## Goal of the exercise
Set down all of the entries below exactly, and omit the pictures.

═════ Record excerpts ═════

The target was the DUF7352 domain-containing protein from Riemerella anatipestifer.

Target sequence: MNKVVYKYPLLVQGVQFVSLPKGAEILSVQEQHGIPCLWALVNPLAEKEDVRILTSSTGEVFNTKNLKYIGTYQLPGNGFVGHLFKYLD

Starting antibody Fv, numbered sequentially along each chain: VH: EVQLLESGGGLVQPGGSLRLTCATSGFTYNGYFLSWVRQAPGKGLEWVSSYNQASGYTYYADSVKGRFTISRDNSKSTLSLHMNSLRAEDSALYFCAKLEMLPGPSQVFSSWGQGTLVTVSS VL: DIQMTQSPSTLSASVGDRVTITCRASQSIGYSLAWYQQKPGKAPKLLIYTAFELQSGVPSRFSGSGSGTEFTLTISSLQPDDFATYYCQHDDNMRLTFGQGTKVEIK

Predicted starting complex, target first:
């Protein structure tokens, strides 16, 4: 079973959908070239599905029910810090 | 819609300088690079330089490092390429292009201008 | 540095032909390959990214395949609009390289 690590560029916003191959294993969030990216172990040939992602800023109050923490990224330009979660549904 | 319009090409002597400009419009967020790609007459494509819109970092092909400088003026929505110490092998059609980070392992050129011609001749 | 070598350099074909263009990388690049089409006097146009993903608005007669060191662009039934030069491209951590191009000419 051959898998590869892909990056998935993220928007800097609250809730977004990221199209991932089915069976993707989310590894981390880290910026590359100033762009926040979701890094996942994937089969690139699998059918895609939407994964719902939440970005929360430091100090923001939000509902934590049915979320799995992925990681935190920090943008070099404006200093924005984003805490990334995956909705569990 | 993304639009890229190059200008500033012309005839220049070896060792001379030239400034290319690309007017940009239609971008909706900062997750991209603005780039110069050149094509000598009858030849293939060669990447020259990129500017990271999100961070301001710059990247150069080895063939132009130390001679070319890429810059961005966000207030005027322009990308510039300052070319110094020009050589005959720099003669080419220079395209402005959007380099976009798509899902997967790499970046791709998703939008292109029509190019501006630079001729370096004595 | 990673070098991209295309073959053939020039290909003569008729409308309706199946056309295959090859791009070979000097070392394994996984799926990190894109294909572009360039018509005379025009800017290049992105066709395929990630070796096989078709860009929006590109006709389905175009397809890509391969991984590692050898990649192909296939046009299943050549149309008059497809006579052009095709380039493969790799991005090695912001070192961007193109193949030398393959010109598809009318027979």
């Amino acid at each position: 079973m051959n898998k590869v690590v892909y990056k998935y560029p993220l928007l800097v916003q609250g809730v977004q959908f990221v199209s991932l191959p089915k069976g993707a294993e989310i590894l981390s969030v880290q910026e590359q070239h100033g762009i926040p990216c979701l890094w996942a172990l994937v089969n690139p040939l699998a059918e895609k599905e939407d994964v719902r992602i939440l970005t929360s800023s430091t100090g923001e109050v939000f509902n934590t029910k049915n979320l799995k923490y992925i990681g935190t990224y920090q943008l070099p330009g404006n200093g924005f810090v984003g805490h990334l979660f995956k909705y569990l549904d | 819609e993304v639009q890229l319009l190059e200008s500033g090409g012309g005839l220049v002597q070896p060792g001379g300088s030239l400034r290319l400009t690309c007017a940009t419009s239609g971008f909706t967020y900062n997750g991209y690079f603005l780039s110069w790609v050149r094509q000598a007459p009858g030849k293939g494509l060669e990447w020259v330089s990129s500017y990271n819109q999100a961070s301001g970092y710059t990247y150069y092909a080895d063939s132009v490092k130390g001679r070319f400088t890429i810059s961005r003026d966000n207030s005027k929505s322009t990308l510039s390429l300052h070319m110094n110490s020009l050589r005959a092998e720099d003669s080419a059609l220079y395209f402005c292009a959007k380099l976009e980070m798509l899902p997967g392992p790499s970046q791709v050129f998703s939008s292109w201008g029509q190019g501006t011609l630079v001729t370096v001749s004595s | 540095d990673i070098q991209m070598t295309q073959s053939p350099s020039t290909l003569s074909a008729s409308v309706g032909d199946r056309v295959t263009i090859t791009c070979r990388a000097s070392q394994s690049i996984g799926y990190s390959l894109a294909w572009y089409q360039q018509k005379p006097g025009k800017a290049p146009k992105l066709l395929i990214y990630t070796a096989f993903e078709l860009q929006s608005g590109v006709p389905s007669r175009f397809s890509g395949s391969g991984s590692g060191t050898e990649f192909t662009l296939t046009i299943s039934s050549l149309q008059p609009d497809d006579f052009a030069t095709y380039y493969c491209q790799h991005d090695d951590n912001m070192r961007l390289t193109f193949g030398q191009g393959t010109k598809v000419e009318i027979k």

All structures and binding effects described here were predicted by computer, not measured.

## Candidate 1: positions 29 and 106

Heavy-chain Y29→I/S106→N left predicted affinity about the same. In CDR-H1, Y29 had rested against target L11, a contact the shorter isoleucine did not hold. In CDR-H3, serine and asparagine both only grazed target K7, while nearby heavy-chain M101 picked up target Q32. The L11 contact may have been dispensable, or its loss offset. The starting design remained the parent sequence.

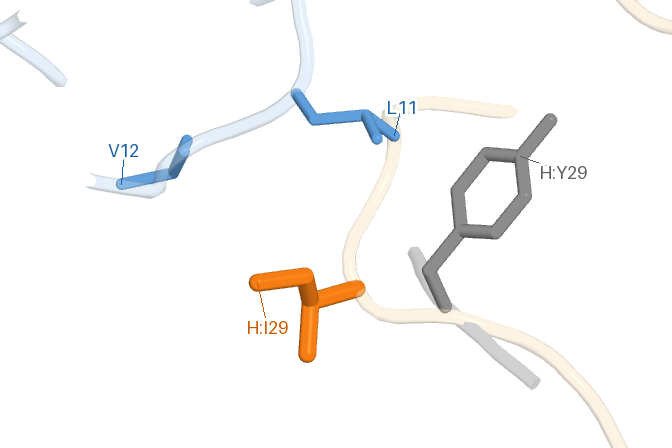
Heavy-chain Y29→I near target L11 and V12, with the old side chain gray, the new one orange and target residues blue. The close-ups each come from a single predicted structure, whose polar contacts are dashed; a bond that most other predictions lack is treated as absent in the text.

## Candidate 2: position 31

═════

## Response
The target was the DUF7352 domain-containing protein from Riemerella anatipestifer.

Target sequence: MNKVVYKYPLLVQGVQFVSLPKGAEILSVQEQHGIPCLWALVNPLAEKEDVRILTSSTGEVFNTKNLKYIGTYQLPGNGFVGHLFKYLD

Starting antibody Fv, numbered sequentially along each chain: VH: EVQLLESGGGLVQPGGSLRLTCATSGFTYNGYFLSWVRQAPGKGLEWVSSYNQASGYTYYADSVKGRFTISRDNSKSTLSLHMNSLRAEDSALYFCAKLEMLPGPSQVFSSWGQGTLVTVSS VL: DIQMTQSPSTLSASVGDRVTITCRASQSIGYSLAWYQQKPGKAPKLLIYTAFELQSGVPSRFSGSGSGTEFTLTISSLQPDDFATYYCQHDDNMRLTFGQGTKVEIK

Predicted starting complex, target first:
């Protein structure tokens, strides 16, 4: 079973959908070239599905029910810090 | 819609300088690079330089490092390429292009201008 | 540095032909390959990214395949609009390289 690590560029916003191959294993969030990216172990040939992602800023109050923490990224330009979660549904 | 319009090409002597400009419009967020790609007459494509819109970092092909400088003026929505110490092998059609980070392992050129011609001749 | 070598350099074909263009990388690049089409006097146009993903608005007669060191662009039934030069491209951590191009000419 051959898998590869892909990056998935993220928007800097609250809730977004990221199209991932089915069976993707989310590894981390880290910026590359100033762009926040979701890094996942994937089969690139699998059918895609939407994964719902939440970005929360430091100090923001939000509902934590049915979320799995992925990681935190920090943008070099404006200093924005984003805490990334995956909705569990 | 993304639009890229190059200008500033012309005839220049070896060792001379030239400034290319690309007017940009239609971008909706900062997750991209603005780039110069050149094509000598009858030849293939060669990447020259990129500017990271999100961070301001710059990247150069080895063939132009130390001679070319890429810059961005966000207030005027322009990308510039300052070319110094020009050589005959720099003669080419220079395209402005959007380099976009798509899902997967790499970046791709998703939008292109029509190019501006630079001729370096004595 | 990673070098991209295309073959053939020039290909003569008729409308309706199946056309295959090859791009070979000097070392394994996984799926990190894109294909572009360039018509005379025009800017290049992105066709395929990630070796096989078709860009929006590109006709389905175009397809890509391969991984590692050898990649192909296939046009299943050549149309008059497809006579052009095709380039493969790799991005090695912001070192961007193109193949030398393959010109598809009318027979």
């Amino acid at each position: 079973m051959n898998k590869v690590v892909y990056k998935y560029p993220l928007l800097v916003q609250g809730v977004q959908f990221v199209s991932l191959p089915k069976g993707a294993e989310i590894l981390s969030v880290q910026e590359q070239h100033g762009i926040p990216c979701l890094w996942a172990l994937v089969n690139p040939l699998a059918e895609k599905e939407d994964v719902r992602i939440l970005t929360s800023s430091t100090g923001e109050v939000f509902n934590t029910k049915n979320l799995k923490y992925i990681g935190t990224y920090q943008l070099p330009g404006n200093g924005f810090v984003g805490h990334l979660f995956k909705y569990l549904d | 819609e993304v639009q890229l319009l190059e200008s500033g090409g012309g005839l220049v002597q070896p060792g001379g300088s030239l400034r290319l400009t690309c007017a940009t419009s239609g971008f909706t967020y900062n997750g991209y690079f603005l780039s110069w790609v050149r094509q000598a007459p009858g030849k293939g494509l060669e990447w020259v330089s990129s500017y990271n819109q999100a961070s301001g970092y710059t990247y150069y092909a080895d063939s132009v490092k130390g001679r070319f400088t890429i810059s961005r003026d966000n207030s005027k929505s322009t990308l510039s390429l300052h070319m110094n110490s020009l050589r005959a092998e720099d003669s080419a059609l220079y395209f402005c292009a959007k380099l976009e980070m798509l899902p997967g392992p790499s970046q791709v050129f998703s939008s292109w201008g029509q190019g501006t011609l630079v001729t370096v001749s004595s | 540095d990673i070098q991209m070598t295309q073959s053939p350099s020039t290909l003569s074909a008729s409308v309706g032909d199946r056309v295959t263009i090859t791009c070979r990388a000097s070392q394994s690049i996984g799926y990190s390959l894109a294909w572009y089409q360039q018509k005379p006097g025009k800017a290049p146009k992105l066709l395929i990214y990630t070796a096989f993903e078709l860009q929006s608005g590109v006709p389905s007669r175009f397809s890509g395949s391969g991984s590692g060191t050898e990649f192909t662009l296939t046009i299943s039934s050549l149309q008059p609009d497809d006579f052009a030069t095709y380039y493969c491209q790799h991005d090695d951590n912001m070192r961007l390289t193109f193949g030398q191009g393959t010109k598809v000419e009318i027979k």

All structures and binding effects described here were predicted by computer, not measured.

## Candidate 1: positions 29 and 106

Heavy-chain Y29→I/S106→N left predicted affinity about the same. In CDR-H1, Y29 had rested against target L11, a contact the shorter isoleucine did not hold. In CDR-H3, serine and asparagine both only grazed target K7, while nearby heavy-chain M101 picked up target Q32. The L11 contact may have been dispensable, or its loss offset. The starting design remained the parent sequence.

Heavy-chain Y29→I near target L11 and V12, with the old side chain gray, the new one orange and target residues blue. The close-ups each come from a single predicted structure, whose polar contacts are dashed; a bond that most other predictions lack is treated as absent in the text.

## Candidate 2: position 31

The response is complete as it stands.